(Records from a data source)

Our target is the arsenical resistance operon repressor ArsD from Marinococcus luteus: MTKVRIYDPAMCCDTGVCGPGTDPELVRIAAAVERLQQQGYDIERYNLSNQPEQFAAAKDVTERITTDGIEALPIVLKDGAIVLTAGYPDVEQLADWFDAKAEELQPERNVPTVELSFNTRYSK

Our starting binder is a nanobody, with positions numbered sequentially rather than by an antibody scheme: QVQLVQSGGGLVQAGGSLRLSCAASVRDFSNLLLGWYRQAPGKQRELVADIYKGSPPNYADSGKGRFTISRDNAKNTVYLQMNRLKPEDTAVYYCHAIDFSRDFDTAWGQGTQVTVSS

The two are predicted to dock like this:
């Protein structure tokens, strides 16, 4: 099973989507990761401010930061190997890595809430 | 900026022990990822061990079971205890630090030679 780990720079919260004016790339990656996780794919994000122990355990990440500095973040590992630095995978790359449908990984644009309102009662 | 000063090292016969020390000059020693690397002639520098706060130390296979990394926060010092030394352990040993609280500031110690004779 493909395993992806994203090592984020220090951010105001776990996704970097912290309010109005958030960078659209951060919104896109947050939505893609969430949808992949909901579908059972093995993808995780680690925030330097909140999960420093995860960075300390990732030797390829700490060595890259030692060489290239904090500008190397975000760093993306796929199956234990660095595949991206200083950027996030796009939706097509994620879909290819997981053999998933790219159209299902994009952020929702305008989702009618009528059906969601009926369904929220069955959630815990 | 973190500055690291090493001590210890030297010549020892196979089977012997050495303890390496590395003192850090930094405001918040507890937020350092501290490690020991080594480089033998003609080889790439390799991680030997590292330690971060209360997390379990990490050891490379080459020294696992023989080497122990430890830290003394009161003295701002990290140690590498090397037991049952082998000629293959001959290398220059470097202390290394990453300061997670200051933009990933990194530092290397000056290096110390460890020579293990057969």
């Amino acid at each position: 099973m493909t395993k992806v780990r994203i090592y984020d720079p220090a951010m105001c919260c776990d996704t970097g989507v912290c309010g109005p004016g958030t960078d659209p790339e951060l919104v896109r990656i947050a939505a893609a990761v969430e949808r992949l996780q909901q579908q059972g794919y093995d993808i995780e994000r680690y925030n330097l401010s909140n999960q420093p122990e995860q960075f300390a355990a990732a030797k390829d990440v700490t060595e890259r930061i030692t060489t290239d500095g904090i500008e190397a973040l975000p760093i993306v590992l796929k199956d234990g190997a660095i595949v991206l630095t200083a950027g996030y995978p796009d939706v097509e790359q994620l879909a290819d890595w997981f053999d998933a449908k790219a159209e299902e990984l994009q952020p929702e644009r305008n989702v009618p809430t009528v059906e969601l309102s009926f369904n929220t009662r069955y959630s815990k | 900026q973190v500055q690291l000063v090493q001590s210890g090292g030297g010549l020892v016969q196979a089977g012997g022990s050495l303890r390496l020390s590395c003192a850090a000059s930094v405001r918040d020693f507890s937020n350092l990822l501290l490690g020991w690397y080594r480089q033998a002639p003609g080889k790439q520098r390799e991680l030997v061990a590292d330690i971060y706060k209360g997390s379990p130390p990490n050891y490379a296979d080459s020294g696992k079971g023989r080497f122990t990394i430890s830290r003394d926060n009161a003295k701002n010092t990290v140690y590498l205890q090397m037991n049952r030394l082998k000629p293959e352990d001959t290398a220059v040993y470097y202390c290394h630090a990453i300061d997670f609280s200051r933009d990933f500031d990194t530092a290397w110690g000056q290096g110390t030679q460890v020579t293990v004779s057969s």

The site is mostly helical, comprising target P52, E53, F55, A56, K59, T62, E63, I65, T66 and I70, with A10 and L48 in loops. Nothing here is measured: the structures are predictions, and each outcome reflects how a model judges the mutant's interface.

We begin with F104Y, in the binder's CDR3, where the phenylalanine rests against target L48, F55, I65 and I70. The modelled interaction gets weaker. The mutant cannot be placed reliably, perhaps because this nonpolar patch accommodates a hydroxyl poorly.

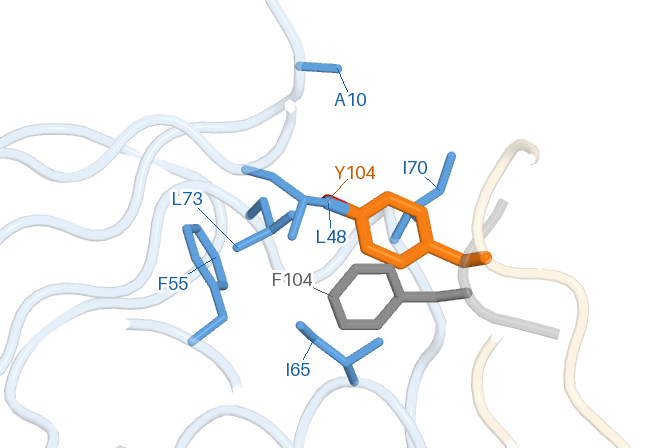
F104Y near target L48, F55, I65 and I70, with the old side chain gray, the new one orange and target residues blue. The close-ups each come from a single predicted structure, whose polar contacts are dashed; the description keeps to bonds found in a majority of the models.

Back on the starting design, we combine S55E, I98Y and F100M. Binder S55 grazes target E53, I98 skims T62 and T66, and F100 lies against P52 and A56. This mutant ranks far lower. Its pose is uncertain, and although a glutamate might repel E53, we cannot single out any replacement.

REQUIRED ACTION ->
Transcribe all of the data above exactly; no picture belongs in the copy.

RESULT FOR THIS TASK ->
Our target is the arsenical resistance operon repressor ArsD from Marinococcus luteus: MTKVRIYDPAMCCDTGVCGPGTDPELVRIAAAVERLQQQGYDIERYNLSNQPEQFAAAKDVTERITTDGIEALPIVLKDGAIVLTAGYPDVEQLADWFDAKAEELQPERNVPTVELSFNTRYSK

Our starting binder is a nanobody, with positions numbered sequentially rather than by an antibody scheme: QVQLVQSGGGLVQAGGSLRLSCAASVRDFSNLLLGWYRQAPGKQRELVADIYKGSPPNYADSGKGRFTISRDNAKNTVYLQMNRLKPEDTAVYYCHAIDFSRDFDTAWGQGTQVTVSS

The two are predicted to dock like this:
């Protein structure tokens, strides 16, 4: 099973989507990761401010930061190997890595809430 | 900026022990990822061990079971205890630090030679 780990720079919260004016790339990656996780794919994000122990355990990440500095973040590992630095995978790359449908990984644009309102009662 | 000063090292016969020390000059020693690397002639520098706060130390296979990394926060010092030394352990040993609280500031110690004779 493909395993992806994203090592984020220090951010105001776990996704970097912290309010109005958030960078659209951060919104896109947050939505893609969430949808992949909901579908059972093995993808995780680690925030330097909140999960420093995860960075300390990732030797390829700490060595890259030692060489290239904090500008190397975000760093993306796929199956234990660095595949991206200083950027996030796009939706097509994620879909290819997981053999998933790219159209299902994009952020929702305008989702009618009528059906969601009926369904929220069955959630815990 | 973190500055690291090493001590210890030297010549020892196979089977012997050495303890390496590395003192850090930094405001918040507890937020350092501290490690020991080594480089033998003609080889790439390799991680030997590292330690971060209360997390379990990490050891490379080459020294696992023989080497122990430890830290003394009161003295701002990290140690590498090397037991049952082998000629293959001959290398220059470097202390290394990453300061997670200051933009990933990194530092290397000056290096110390460890020579293990057969």
């Amino acid at each position: 099973m493909t395993k992806v780990r994203i090592y984020d720079p220090a951010m105001c919260c776990d996704t970097g989507v912290c309010g109005p004016g958030t960078d659209p790339e951060l919104v896109r990656i947050a939505a893609a990761v969430e949808r992949l996780q909901q579908q059972g794919y093995d993808i995780e994000r680690y925030n330097l401010s909140n999960q420093p122990e995860q960075f300390a355990a990732a030797k390829d990440v700490t060595e890259r930061i030692t060489t290239d500095g904090i500008e190397a973040l975000p760093i993306v590992l796929k199956d234990g190997a660095i595949v991206l630095t200083a950027g996030y995978p796009d939706v097509e790359q994620l879909a290819d890595w997981f053999d998933a449908k790219a159209e299902e990984l994009q952020p929702e644009r305008n989702v009618p809430t009528v059906e969601l309102s009926f369904n929220t009662r069955y959630s815990k | 900026q973190v500055q690291l000063v090493q001590s210890g090292g030297g010549l020892v016969q196979a089977g012997g022990s050495l303890r390496l020390s590395c003192a850090a000059s930094v405001r918040d020693f507890s937020n350092l990822l501290l490690g020991w690397y080594r480089q033998a002639p003609g080889k790439q520098r390799e991680l030997v061990a590292d330690i971060y706060k209360g997390s379990p130390p990490n050891y490379a296979d080459s020294g696992k079971g023989r080497f122990t990394i430890s830290r003394d926060n009161a003295k701002n010092t990290v140690y590498l205890q090397m037991n049952r030394l082998k000629p293959e352990d001959t290398a220059v040993y470097y202390c290394h630090a990453i300061d997670f609280s200051r933009d990933f500031d990194t530092a290397w110690g000056q290096g110390t030679q460890v020579t293990v004779s057969s």

The site is mostly helical, comprising target P52, E53, F55, A56, K59, T62, E63, I65, T66 and I70, with A10 and L48 in loops. Nothing here is measured: the structures are predictions, and each outcome reflects how a model judges the mutant's interface.

We begin with F104Y, in the binder's CDR3, where the phenylalanine rests against target L48, F55, I65 and I70. The modelled interaction gets weaker. The mutant cannot be placed reliably, perhaps because this nonpolar patch accommodates a hydroxyl poorly.

F104Y near target L48, F55, I65 and I70, with the old side chain gray, the new one orange and target residues blue. The close-ups each come from a single predicted structure, whose polar contacts are dashed; the description keeps to bonds found in a majority of the models.

Back on the starting design, we combine S55E, I98Y and F100M. Binder S55 grazes target E53, I98 skims T62 and T66, and F100 lies against P52 and A56. This mutant ranks far lower. Its pose is uncertain, and although a glutamate might repel E53, we cannot single out any replacement.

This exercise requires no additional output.